Problem details :: Give only the number of lines in the records below that contain the word "helix".

╭─ Material for the task

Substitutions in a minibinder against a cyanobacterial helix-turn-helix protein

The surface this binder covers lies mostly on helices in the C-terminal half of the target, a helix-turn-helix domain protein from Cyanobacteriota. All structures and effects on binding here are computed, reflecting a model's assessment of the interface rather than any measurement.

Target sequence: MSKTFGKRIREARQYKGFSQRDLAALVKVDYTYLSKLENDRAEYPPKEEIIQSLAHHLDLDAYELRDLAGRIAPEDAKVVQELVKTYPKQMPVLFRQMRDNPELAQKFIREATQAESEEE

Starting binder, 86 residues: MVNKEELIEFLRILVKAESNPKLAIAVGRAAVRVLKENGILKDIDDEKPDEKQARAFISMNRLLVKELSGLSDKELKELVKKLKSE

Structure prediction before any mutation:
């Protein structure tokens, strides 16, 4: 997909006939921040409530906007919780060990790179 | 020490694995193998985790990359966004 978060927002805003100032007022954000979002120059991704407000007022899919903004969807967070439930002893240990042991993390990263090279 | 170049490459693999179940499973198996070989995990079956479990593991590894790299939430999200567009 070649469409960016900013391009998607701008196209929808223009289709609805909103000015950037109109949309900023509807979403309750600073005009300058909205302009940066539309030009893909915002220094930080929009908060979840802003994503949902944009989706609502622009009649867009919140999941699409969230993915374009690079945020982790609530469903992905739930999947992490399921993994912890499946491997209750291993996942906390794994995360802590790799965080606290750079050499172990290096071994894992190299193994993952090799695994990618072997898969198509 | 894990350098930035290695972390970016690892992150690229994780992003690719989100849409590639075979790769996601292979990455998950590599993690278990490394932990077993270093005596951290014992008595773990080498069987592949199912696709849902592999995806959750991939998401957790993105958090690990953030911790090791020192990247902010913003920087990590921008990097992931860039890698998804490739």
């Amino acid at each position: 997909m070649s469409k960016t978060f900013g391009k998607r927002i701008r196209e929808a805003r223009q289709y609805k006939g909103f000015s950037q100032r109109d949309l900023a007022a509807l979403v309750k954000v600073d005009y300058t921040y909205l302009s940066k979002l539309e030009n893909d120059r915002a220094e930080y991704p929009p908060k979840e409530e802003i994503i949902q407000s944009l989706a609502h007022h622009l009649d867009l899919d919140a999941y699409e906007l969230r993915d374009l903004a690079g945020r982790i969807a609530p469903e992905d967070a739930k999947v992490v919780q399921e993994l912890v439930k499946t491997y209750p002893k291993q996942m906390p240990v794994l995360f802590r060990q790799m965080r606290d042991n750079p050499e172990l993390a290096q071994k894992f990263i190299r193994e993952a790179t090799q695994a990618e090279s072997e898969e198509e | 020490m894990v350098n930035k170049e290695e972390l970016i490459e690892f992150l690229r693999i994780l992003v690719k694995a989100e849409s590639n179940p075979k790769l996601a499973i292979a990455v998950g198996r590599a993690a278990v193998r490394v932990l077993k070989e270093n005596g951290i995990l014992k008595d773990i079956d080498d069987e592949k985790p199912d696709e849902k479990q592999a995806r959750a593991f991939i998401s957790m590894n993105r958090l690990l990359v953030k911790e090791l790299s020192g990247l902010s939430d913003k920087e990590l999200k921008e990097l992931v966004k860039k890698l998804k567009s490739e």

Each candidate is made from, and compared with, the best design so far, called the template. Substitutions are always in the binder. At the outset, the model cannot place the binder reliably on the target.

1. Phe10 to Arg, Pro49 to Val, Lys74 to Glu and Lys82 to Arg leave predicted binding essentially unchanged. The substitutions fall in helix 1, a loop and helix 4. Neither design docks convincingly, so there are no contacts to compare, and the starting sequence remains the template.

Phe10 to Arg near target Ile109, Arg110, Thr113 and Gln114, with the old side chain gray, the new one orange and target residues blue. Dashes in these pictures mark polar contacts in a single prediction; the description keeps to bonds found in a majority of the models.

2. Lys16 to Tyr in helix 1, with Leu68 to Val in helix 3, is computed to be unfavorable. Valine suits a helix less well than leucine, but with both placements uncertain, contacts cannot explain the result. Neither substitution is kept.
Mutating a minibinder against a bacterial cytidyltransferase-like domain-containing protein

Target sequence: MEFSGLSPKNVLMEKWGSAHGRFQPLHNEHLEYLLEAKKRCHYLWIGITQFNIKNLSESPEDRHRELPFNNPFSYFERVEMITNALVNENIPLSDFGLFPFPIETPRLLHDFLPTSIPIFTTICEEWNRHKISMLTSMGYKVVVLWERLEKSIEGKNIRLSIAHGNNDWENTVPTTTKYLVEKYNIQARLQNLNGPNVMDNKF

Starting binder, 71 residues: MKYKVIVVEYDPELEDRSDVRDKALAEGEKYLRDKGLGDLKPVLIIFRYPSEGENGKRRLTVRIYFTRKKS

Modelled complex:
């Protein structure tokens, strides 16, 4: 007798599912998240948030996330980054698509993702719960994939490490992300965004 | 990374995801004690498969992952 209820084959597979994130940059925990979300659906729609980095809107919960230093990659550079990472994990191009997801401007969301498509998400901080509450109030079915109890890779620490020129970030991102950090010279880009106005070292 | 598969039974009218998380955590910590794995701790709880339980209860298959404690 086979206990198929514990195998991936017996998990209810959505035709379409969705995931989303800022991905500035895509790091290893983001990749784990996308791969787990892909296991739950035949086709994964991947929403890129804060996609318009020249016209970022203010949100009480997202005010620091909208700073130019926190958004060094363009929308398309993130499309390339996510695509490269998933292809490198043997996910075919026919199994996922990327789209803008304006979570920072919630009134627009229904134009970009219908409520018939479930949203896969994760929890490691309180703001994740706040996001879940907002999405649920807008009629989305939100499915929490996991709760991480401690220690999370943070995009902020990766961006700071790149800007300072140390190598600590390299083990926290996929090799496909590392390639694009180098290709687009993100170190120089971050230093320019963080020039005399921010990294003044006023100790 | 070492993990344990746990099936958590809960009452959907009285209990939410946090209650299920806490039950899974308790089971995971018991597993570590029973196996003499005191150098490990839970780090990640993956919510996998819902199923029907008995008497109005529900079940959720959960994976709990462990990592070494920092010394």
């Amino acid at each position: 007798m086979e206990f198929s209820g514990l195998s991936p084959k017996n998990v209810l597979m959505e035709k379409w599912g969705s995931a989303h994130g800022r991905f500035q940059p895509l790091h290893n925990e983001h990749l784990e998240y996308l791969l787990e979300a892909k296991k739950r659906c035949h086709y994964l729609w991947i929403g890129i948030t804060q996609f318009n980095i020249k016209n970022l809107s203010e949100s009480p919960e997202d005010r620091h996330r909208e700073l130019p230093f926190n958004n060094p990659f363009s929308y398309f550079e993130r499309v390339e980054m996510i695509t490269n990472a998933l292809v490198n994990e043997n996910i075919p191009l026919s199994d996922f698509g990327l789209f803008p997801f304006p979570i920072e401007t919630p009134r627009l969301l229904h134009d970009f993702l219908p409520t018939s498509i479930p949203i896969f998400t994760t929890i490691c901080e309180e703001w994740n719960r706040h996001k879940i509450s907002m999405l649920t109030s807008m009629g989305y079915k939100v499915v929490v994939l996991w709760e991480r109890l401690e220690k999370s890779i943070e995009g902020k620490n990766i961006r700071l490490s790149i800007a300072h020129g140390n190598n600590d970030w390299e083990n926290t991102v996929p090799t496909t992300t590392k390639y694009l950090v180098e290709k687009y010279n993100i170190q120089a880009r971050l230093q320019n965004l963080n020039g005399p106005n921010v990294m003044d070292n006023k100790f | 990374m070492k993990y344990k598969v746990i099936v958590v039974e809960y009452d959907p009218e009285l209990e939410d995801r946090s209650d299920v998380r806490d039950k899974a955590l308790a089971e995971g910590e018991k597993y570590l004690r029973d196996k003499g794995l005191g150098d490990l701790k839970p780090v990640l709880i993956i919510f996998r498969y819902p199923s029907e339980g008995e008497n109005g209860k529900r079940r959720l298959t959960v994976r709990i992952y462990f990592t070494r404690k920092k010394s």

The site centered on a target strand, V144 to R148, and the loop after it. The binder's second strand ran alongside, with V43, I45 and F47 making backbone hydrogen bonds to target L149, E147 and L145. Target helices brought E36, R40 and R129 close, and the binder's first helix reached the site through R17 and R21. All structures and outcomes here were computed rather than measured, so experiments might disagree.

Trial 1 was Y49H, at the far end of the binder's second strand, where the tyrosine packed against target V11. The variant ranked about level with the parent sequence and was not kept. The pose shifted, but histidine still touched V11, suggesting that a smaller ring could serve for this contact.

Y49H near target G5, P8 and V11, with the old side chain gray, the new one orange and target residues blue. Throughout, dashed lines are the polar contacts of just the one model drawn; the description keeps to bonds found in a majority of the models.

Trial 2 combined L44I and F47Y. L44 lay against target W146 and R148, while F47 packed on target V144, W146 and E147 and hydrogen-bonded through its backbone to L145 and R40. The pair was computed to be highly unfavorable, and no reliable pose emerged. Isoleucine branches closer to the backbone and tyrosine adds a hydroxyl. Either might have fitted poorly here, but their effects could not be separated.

╰─

Finished exercise :: 5